Митя взял ее за руку, сморщенную, покрытую трещинами и поцеловал.
– Лена, кажется, я тебя люблю…
По ноге Лены текла струйка крови. Кап. Кап. Митя нагнулся и приподнял подол юбки. Лена застыла. Он вплотную приблизился к кровавой дороже, что текла из ее вагины. Красная, теплая. Губы сами потянулись к крови. Возбуждающий запах окутал Митю с головы до ног. Этот аромат мог перебить даже зловоние тухлой рыбы. Впервые за годы на этой проклятой земле он прикасался к чему-то невинному и нежному.
Митя чувствовал, как дрожь в коленях Лены усиливалась по мере того, как язык все выше скользил по тонкой ножке.
– Нет… – сдавленный шепот вырвался из легких Лены. Митя только крепче вцепился в костлявую ляжку. А его руки были крепкими, они легко оставляли темные синяки на белой коже.
Внизу было слишком мягко и нежно. Менструальная кровь стекала по его лицу, согревая замерзшие щеки.

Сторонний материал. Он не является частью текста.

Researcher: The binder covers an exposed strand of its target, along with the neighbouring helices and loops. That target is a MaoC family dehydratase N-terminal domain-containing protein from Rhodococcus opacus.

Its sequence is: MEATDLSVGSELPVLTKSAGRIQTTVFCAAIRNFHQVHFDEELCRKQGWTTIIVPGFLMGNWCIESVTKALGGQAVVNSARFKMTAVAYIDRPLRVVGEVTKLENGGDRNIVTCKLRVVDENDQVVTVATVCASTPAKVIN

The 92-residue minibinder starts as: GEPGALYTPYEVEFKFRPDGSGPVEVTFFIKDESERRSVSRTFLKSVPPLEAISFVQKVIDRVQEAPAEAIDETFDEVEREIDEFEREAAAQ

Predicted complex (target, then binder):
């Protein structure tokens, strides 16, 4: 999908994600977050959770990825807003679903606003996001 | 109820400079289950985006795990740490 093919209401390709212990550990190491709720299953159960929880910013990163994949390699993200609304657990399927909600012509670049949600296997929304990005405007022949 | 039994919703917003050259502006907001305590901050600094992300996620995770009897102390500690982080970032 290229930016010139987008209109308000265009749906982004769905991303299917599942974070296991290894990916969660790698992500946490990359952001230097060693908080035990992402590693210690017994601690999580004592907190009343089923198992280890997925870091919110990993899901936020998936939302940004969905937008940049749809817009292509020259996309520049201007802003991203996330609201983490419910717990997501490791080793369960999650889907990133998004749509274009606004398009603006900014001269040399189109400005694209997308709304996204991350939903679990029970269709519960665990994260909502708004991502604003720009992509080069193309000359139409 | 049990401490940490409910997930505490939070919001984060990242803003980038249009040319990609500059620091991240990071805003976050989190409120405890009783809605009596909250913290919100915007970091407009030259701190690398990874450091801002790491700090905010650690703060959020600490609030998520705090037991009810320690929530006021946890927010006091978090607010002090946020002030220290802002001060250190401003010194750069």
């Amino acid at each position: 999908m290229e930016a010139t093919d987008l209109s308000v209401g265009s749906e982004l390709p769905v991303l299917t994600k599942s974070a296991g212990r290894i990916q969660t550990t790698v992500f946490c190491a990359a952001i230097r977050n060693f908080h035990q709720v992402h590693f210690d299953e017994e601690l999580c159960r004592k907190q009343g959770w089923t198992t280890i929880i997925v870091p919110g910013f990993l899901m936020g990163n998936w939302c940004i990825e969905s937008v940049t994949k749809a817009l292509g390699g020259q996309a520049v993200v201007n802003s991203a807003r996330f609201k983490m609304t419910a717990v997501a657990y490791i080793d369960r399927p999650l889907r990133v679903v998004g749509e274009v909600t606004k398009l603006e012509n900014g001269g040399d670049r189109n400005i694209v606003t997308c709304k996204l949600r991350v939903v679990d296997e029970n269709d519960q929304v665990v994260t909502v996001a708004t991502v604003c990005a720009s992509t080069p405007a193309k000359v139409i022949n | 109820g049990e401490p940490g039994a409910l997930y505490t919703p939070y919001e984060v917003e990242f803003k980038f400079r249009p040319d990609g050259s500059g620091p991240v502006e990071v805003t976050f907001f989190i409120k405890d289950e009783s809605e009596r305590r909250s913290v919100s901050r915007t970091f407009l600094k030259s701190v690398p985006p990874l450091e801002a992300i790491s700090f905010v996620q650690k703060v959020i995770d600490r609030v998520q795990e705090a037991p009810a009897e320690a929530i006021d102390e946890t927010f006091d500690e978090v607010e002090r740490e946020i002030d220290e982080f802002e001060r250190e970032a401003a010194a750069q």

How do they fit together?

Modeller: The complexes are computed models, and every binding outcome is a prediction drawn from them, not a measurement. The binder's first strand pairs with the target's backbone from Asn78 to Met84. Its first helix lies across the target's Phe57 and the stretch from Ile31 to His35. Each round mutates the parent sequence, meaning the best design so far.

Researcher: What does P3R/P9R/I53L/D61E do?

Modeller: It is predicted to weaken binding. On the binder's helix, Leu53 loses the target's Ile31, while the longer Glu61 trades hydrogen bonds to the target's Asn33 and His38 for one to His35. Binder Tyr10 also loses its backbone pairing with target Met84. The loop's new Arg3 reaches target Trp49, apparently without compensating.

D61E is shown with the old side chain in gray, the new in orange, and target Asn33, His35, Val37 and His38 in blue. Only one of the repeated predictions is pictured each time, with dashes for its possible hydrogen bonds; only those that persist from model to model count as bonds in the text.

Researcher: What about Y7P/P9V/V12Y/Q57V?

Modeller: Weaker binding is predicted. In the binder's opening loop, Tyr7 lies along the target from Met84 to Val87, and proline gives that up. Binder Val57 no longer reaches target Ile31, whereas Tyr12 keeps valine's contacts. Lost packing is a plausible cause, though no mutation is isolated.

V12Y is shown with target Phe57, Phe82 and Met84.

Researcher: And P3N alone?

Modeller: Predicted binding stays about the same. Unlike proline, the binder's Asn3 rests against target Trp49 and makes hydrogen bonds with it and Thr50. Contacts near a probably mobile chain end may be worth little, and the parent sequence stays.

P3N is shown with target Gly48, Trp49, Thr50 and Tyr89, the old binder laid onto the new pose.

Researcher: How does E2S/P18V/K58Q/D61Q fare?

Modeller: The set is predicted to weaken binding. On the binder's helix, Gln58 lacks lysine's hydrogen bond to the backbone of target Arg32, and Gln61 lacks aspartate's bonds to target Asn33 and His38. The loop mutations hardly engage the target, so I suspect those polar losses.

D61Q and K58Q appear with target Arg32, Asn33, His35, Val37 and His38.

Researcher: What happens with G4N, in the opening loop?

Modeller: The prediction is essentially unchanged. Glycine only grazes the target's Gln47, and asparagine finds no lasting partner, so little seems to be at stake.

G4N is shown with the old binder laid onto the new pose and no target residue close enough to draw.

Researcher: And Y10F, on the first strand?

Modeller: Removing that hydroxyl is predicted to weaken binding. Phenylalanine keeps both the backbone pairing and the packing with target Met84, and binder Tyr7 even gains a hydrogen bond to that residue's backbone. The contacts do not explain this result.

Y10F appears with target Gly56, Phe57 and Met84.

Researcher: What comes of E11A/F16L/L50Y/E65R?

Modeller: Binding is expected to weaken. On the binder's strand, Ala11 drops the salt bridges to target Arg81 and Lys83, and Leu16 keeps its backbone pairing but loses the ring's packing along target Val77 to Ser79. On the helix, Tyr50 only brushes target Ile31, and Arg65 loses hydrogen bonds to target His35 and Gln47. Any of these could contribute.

– Хватит. Ты меня пугаешь, – мямлила Лена, пытаясь понять, как вырваться из хватки брата. Это сопротивление только подстегнуло Митю. Уже тогда он был на две головы выше сестры. Повалить ее на пол не составило труда. Лена заорала, выйдя из транса, и забарабанила брата по груди, пока тот стягивал с себя трусы.
– Я – глава семьи, мне следует подчиняться! – закричал Митя. Он раздвинул половые губы Лены и вставил член. Лена стихла. Она лежала под ним бревном. Таращилась в потолок, как это делала мать на кровати рядом. Но Митя все еще получал удовольствие, когда тело Лены вздрагивало и стенки влагалища еще крепче сжимали его член. Или как кровь, смешанная с семенем, размазывалась по деревянному полу…
Голова матери все это время была повернута в сторону детей. Белые бельма глаз уставились на них, словно видели все.